■ ASSIGNED TASK: Pictures in the material below are to be left out, and only the lines from the line with "Result: They favour" up to and including the line with "Phe102Met and Arg100Leu" are to be written out exactly.

Content starts

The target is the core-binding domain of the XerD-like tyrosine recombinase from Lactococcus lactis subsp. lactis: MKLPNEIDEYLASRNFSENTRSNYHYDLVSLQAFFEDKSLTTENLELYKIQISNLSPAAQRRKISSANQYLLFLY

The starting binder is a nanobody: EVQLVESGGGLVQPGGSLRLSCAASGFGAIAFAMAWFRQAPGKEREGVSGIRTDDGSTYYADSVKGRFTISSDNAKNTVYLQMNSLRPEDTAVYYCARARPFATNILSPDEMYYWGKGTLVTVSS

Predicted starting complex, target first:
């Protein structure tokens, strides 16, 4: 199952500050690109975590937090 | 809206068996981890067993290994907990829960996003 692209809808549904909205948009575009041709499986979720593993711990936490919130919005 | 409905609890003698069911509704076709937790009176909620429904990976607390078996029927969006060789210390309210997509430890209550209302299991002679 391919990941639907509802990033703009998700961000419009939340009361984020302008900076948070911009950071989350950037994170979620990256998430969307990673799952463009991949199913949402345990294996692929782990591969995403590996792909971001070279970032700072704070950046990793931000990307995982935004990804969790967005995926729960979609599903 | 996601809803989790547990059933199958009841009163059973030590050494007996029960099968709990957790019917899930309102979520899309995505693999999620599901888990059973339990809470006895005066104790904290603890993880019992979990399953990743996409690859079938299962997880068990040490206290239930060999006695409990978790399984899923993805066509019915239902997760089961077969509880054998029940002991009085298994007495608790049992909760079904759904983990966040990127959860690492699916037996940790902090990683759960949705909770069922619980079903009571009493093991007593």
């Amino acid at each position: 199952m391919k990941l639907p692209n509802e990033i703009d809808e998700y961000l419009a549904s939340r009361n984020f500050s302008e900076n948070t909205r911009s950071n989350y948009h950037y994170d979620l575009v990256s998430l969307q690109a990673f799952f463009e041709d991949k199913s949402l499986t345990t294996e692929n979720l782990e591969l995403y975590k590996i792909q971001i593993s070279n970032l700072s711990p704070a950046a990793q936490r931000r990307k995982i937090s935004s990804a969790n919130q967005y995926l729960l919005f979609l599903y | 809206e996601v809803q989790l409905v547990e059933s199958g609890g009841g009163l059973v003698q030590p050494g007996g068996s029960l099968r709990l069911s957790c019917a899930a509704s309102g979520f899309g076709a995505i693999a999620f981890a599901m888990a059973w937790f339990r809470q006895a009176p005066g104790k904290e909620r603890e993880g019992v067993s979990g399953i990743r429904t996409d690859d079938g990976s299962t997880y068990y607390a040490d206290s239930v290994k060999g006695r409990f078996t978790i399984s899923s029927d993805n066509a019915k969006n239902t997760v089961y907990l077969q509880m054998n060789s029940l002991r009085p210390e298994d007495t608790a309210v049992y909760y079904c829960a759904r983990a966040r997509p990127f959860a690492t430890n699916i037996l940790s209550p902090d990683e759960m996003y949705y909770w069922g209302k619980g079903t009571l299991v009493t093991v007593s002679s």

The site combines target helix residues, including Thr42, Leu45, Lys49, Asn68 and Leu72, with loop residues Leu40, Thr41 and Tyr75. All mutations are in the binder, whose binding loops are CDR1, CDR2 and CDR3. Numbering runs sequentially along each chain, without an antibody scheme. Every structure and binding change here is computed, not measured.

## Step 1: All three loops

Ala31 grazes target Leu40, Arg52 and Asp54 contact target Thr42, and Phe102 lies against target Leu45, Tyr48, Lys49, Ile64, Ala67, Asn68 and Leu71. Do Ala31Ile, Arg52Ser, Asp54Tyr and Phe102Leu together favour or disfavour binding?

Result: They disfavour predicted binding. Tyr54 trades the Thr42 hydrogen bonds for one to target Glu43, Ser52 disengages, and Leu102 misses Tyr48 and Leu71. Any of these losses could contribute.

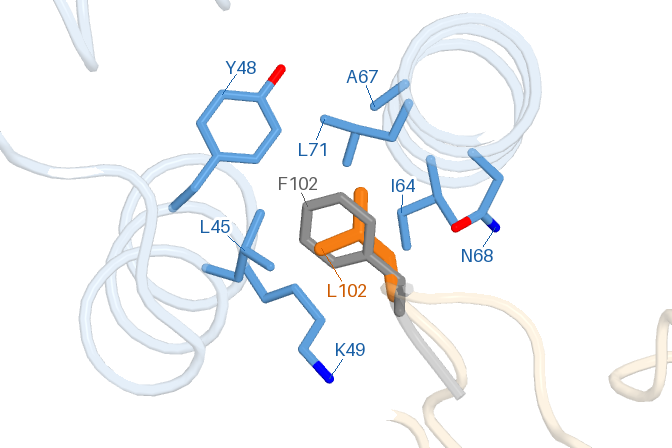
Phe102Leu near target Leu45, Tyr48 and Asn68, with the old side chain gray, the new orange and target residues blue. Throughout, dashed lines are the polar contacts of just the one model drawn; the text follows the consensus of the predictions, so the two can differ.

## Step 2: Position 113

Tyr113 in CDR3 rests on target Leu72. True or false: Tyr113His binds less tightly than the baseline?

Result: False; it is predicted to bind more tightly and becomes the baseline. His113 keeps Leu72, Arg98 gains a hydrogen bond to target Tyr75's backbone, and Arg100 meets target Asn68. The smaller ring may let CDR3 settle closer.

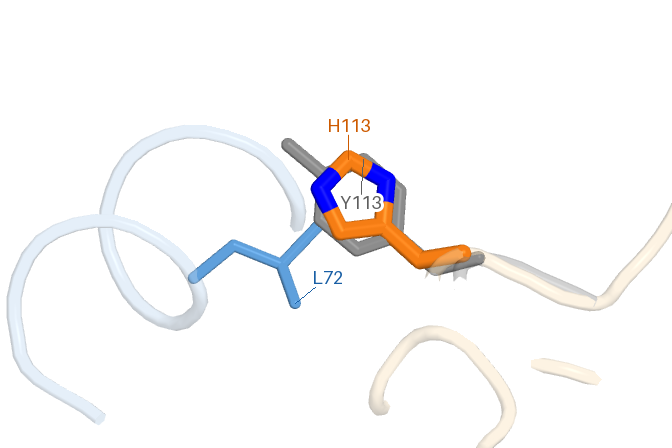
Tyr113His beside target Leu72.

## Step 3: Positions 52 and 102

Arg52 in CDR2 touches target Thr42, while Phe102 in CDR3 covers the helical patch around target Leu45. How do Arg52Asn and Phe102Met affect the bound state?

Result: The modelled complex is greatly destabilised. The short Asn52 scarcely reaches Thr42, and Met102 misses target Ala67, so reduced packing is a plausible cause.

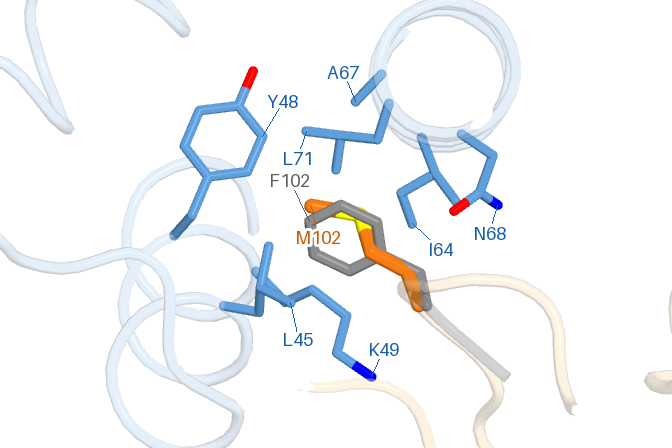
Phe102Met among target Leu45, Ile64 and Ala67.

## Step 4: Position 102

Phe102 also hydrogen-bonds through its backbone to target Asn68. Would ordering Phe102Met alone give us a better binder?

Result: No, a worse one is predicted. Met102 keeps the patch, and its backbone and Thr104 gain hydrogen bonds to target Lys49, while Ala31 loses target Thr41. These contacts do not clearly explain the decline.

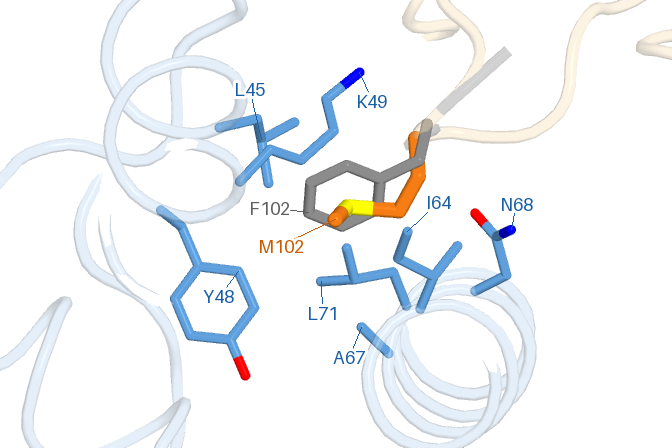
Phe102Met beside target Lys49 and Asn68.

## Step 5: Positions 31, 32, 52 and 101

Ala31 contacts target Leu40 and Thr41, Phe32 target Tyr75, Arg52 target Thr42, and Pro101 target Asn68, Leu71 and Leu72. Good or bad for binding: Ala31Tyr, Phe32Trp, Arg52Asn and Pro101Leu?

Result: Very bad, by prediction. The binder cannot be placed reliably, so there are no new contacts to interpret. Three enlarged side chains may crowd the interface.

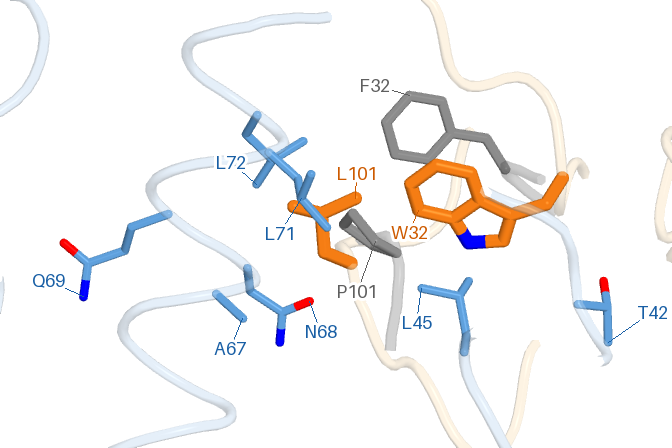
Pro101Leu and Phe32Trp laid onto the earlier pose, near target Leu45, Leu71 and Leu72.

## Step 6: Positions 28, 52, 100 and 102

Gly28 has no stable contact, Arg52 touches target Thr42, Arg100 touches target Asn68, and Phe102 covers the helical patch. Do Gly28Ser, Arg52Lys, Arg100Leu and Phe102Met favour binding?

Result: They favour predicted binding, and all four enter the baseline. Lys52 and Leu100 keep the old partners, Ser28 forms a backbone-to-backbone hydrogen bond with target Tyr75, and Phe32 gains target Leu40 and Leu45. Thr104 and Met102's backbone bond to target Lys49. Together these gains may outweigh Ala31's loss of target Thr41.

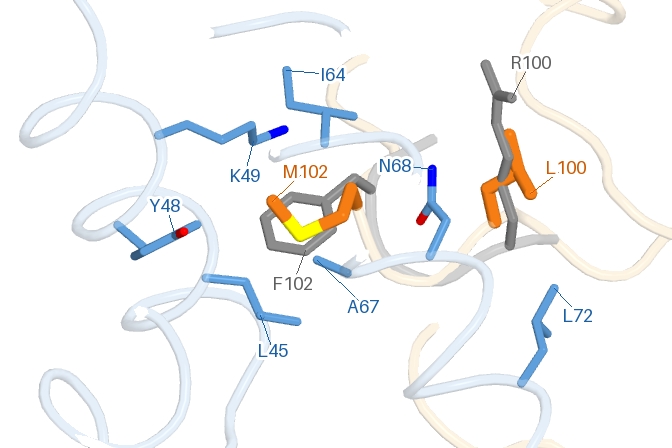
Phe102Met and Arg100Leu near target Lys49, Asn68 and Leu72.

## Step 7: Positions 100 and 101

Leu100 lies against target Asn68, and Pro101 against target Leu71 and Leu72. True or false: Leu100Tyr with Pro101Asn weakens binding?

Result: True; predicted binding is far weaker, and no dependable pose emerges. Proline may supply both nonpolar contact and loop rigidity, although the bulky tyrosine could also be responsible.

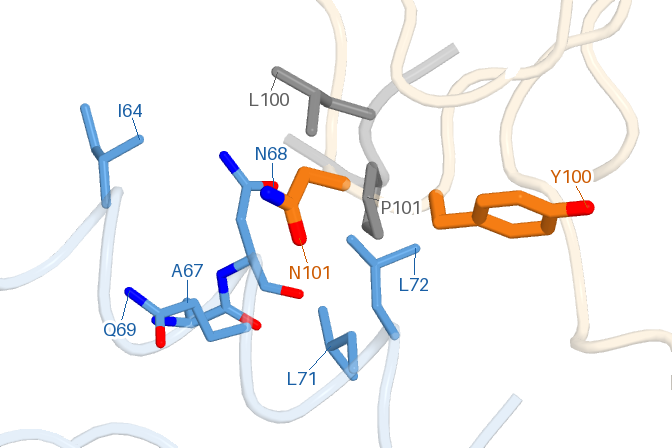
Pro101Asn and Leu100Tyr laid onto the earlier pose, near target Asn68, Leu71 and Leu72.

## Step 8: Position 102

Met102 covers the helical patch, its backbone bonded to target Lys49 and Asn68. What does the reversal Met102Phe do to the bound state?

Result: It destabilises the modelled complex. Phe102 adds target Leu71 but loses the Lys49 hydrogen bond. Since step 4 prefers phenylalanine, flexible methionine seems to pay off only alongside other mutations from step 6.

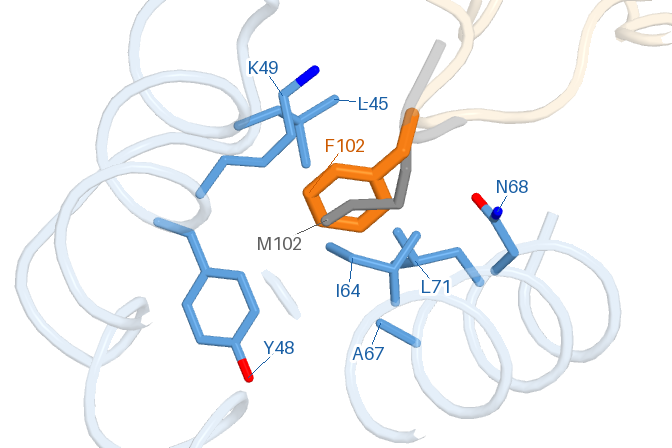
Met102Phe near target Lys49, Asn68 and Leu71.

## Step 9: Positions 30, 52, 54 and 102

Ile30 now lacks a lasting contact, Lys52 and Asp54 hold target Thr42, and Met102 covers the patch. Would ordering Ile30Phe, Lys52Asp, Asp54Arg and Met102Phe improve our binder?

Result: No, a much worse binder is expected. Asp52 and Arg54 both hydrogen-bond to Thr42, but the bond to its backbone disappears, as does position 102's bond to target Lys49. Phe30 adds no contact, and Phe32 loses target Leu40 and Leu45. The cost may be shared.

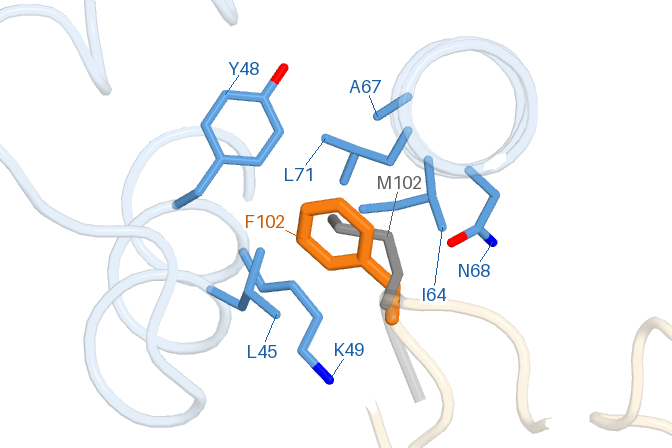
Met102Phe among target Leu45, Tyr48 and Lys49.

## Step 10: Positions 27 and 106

Content ends

■ WRITTEN RESPONSE:
Result: They favour predicted binding, and all four enter the baseline. Lys52 and Leu100 keep the old partners, Ser28 forms a backbone-to-backbone hydrogen bond with target Tyr75, and Phe32 gains target Leu40 and Leu45. Thr104 and Met102's backbone bond to target Lys49. Together these gains may outweigh Ala31's loss of target Thr41.

Phe102Met and Arg100Leu near target Lys49, Asn68 and Leu72.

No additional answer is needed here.